The agreement began as a package deal, with Colombia, Ecuador and Peru negotiating together with the US to set up the Andean FTA (AFTA), but Peru broke with the Andean pack at the end of 2005 to conclude an bilateral deal with the US (see NotiSur, 2006-01-13). Negotiations with Colombia have concluded and the Colombia FTA is awaiting approval in the US Congress. Ecuador permanently suspended FTA talks after the US government condemned Ecuadoran legal sanctions against US-based oil corporation Occidental (see NotiSur, 2006-06-02), and President Rafael Correa has expressed no interest in renewing talks.
Peru's Congress approved the pact in mid-2007 although opposition groups protested it (see NotiSur, 2006-07-21). Peruvian farm unions, health care advocates, and labor groups have tended to predict harm from the agreement, while many business sectors, particularly exporters, have clamored for it. Patent protections for US pharmaceutical corporations in the ostensible free-trade deal have led health care advocates, for example, to complain that those terms could price medicine out of the market for many poor Peruvians.
About 80% of duties immediately eliminated
The new trade deal "levels the playing field" between the world's largest economy and one barely the size of that of Arkansas, with an annual GDP of around US$90 billion.
The agreement will go into effect as soon as the two countries adjust laws needed to abide by it, a process expected to take up to eight months. It is the first bilateral trade deal under a new agreement between Democrats and the Bush administration that requires negotiators to put labor rights and environmental standards on par with tariff reductions, investor protections, and other key elements of the accord.
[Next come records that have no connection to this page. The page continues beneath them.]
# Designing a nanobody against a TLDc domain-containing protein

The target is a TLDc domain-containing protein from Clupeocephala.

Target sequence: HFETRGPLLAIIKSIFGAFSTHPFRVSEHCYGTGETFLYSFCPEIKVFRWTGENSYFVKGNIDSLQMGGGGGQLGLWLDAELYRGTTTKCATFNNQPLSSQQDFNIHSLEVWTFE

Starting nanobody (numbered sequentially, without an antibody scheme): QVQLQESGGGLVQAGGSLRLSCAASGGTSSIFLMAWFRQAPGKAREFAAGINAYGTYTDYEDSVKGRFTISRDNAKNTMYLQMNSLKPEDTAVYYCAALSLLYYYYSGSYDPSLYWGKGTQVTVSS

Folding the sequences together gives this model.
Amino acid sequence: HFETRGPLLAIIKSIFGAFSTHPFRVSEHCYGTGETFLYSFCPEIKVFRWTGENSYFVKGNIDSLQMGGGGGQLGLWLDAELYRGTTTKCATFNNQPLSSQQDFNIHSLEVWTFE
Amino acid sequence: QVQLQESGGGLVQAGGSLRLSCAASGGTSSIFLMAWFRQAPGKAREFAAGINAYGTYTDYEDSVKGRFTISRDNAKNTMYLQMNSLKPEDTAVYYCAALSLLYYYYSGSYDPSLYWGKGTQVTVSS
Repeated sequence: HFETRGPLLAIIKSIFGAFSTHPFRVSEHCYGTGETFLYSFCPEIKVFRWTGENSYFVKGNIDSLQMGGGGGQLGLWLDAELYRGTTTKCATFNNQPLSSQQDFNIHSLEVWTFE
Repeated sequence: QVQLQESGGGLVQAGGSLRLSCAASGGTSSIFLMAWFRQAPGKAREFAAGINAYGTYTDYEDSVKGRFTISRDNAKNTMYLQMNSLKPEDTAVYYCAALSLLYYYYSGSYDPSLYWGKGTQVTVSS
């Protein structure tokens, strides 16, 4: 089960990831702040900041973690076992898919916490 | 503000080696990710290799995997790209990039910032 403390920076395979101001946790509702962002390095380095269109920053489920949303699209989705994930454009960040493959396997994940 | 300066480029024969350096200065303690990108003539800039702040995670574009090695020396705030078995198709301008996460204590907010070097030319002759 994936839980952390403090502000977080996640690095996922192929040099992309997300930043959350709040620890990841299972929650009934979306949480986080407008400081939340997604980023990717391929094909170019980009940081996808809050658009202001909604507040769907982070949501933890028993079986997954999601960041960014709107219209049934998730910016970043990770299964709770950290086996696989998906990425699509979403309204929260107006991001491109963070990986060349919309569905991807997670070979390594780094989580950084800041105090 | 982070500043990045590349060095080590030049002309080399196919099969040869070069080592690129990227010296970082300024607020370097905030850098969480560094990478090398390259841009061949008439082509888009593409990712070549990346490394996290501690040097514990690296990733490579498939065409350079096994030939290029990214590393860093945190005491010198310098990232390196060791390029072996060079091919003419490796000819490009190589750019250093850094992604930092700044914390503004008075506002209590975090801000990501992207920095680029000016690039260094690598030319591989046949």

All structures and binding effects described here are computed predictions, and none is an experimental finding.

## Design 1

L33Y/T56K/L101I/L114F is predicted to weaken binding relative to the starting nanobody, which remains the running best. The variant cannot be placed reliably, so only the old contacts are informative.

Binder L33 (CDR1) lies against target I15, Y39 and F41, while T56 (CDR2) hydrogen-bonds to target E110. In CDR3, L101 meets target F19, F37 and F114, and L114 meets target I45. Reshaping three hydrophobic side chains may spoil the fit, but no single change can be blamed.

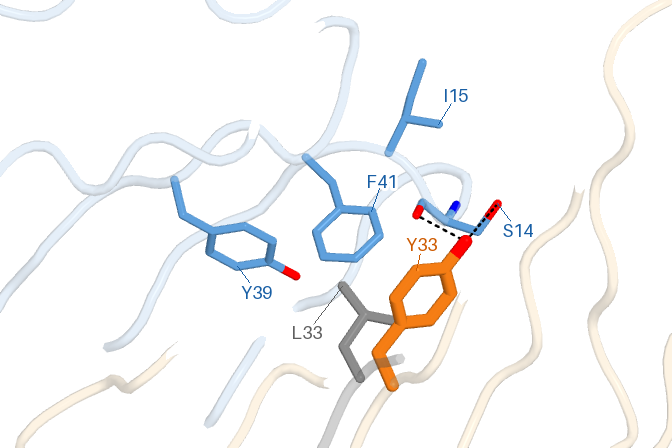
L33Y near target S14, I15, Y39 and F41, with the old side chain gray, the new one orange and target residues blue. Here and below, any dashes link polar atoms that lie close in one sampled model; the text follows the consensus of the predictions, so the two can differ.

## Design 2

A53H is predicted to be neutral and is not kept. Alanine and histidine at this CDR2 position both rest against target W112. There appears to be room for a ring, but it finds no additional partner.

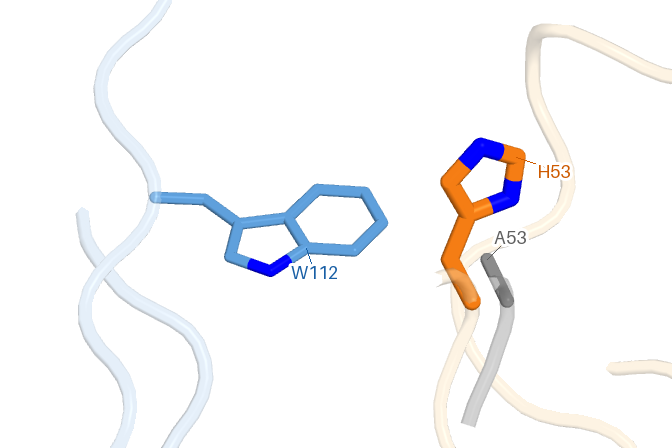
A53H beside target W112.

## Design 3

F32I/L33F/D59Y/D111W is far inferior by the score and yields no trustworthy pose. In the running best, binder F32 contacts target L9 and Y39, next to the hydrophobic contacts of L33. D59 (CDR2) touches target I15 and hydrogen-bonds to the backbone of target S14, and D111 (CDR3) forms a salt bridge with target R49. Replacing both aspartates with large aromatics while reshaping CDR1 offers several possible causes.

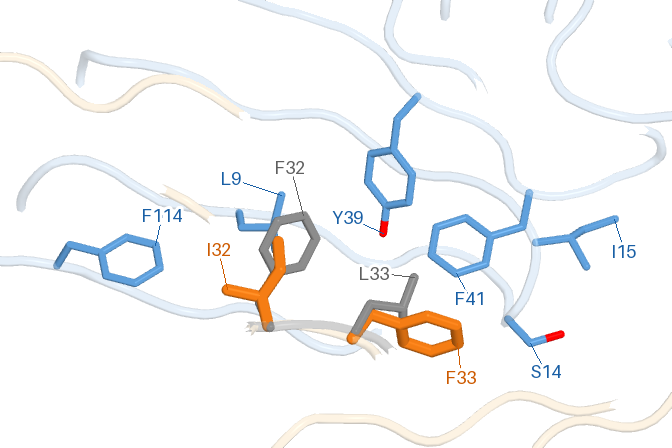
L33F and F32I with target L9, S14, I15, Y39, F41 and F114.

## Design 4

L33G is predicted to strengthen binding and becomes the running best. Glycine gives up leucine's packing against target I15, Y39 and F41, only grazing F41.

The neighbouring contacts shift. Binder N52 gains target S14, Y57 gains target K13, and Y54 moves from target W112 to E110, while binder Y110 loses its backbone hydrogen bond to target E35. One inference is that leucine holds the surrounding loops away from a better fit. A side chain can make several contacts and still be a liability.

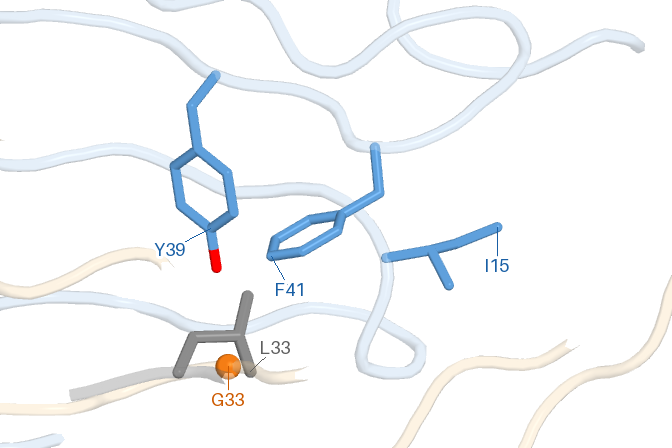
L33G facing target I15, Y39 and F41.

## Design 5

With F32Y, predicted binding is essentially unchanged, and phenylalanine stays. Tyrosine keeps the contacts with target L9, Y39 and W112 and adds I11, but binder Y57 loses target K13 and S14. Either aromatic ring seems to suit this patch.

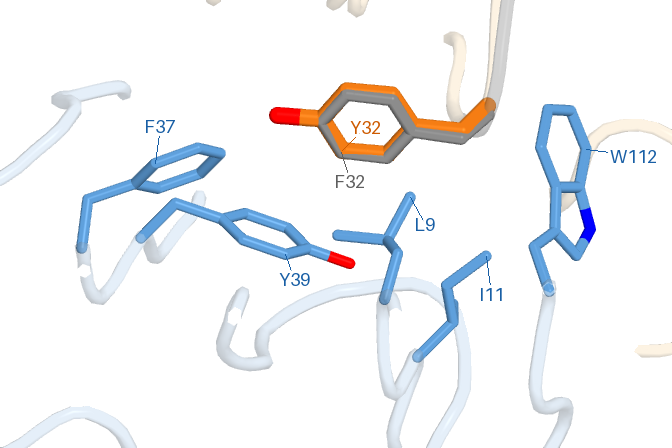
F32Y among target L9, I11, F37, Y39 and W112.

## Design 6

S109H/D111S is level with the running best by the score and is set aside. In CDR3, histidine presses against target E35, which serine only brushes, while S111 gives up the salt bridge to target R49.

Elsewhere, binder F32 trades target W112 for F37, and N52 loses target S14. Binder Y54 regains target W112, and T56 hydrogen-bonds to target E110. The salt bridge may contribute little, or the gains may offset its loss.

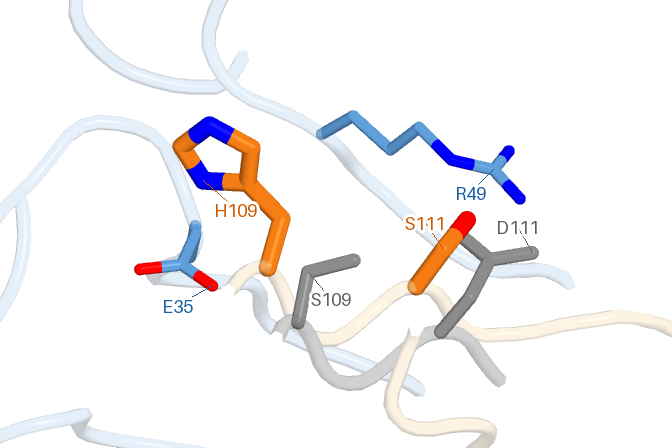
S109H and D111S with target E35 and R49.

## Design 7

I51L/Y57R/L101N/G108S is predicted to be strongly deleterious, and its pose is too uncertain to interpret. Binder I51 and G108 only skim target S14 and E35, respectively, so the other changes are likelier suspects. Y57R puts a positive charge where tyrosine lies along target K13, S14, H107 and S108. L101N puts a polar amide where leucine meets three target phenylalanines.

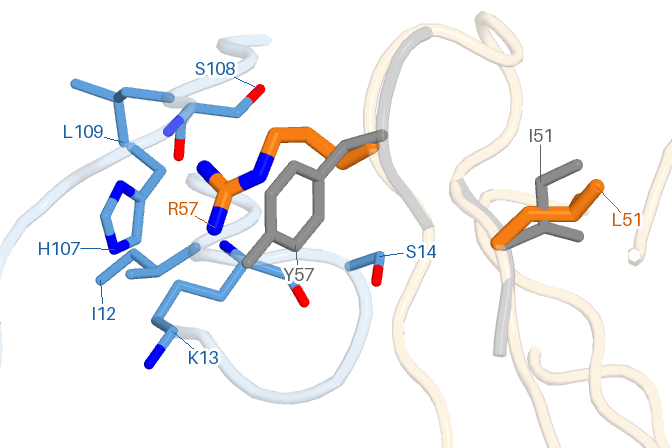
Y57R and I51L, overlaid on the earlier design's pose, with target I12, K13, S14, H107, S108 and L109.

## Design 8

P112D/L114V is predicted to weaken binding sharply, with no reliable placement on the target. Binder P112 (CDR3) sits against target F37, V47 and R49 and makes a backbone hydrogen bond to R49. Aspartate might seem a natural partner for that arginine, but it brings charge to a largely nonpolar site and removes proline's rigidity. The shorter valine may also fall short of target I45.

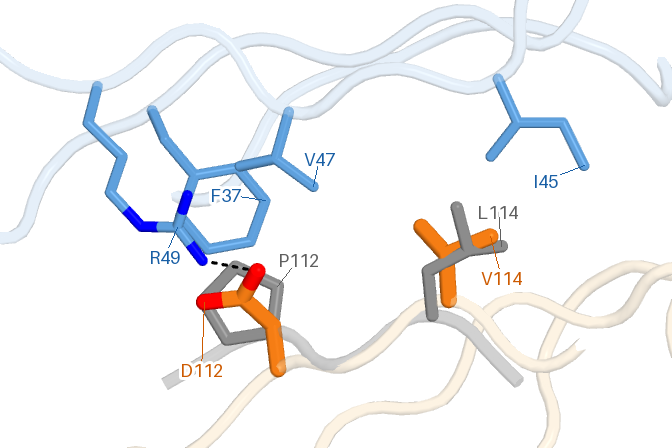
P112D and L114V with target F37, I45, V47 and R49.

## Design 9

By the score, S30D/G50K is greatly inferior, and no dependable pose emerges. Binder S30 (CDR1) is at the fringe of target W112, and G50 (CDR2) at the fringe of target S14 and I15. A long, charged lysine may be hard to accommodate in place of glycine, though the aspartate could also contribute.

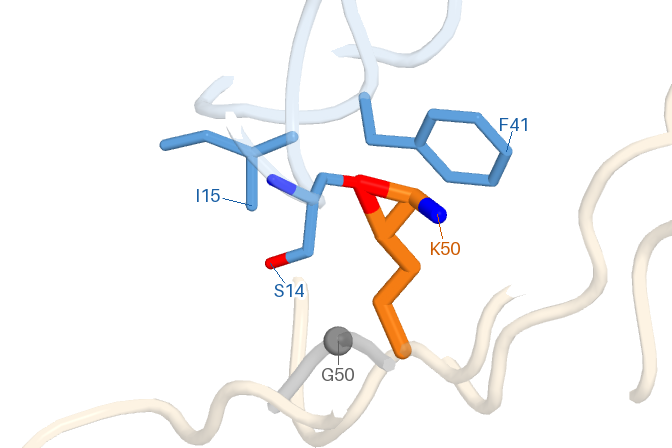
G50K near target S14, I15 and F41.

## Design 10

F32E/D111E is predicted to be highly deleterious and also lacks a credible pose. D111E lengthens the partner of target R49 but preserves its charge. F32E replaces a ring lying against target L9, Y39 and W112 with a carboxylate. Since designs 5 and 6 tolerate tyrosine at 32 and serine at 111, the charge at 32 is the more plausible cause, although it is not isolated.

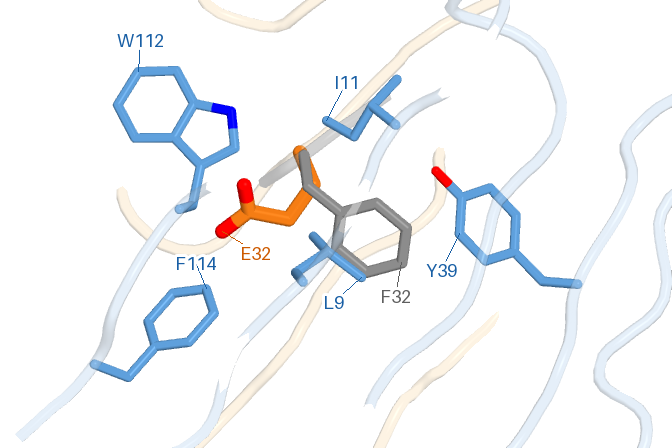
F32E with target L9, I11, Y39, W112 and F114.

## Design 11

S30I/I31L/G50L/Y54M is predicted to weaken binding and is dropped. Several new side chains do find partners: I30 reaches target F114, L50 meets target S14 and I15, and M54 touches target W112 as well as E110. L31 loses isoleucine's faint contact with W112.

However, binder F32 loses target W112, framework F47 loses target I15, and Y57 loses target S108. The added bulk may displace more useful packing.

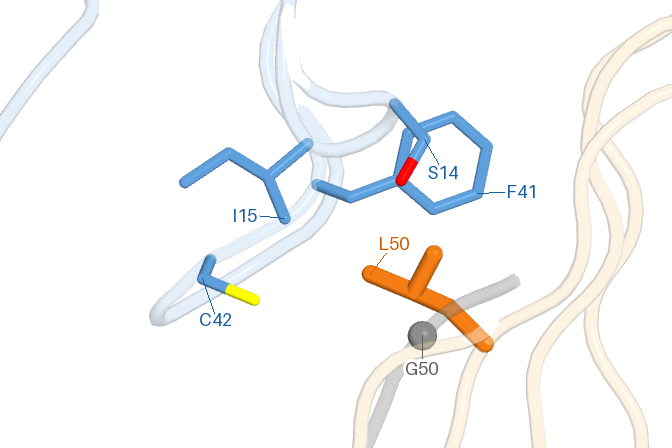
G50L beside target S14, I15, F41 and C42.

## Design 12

It would immediately eliminate duties on 80% of US consumer and industrial product sales to Peru and on most agriculture goods, and gradually phase out all tariffs. Almost all Peruvian goods already enjoy duty-free status under trade breaks the US extends to Andean nations to boost their economies and provide alternatives to illicit-drug production. Thus, the deal will more immediately affect US sales, opening opportunities for US investors and service industries and protecting intellectual property rights.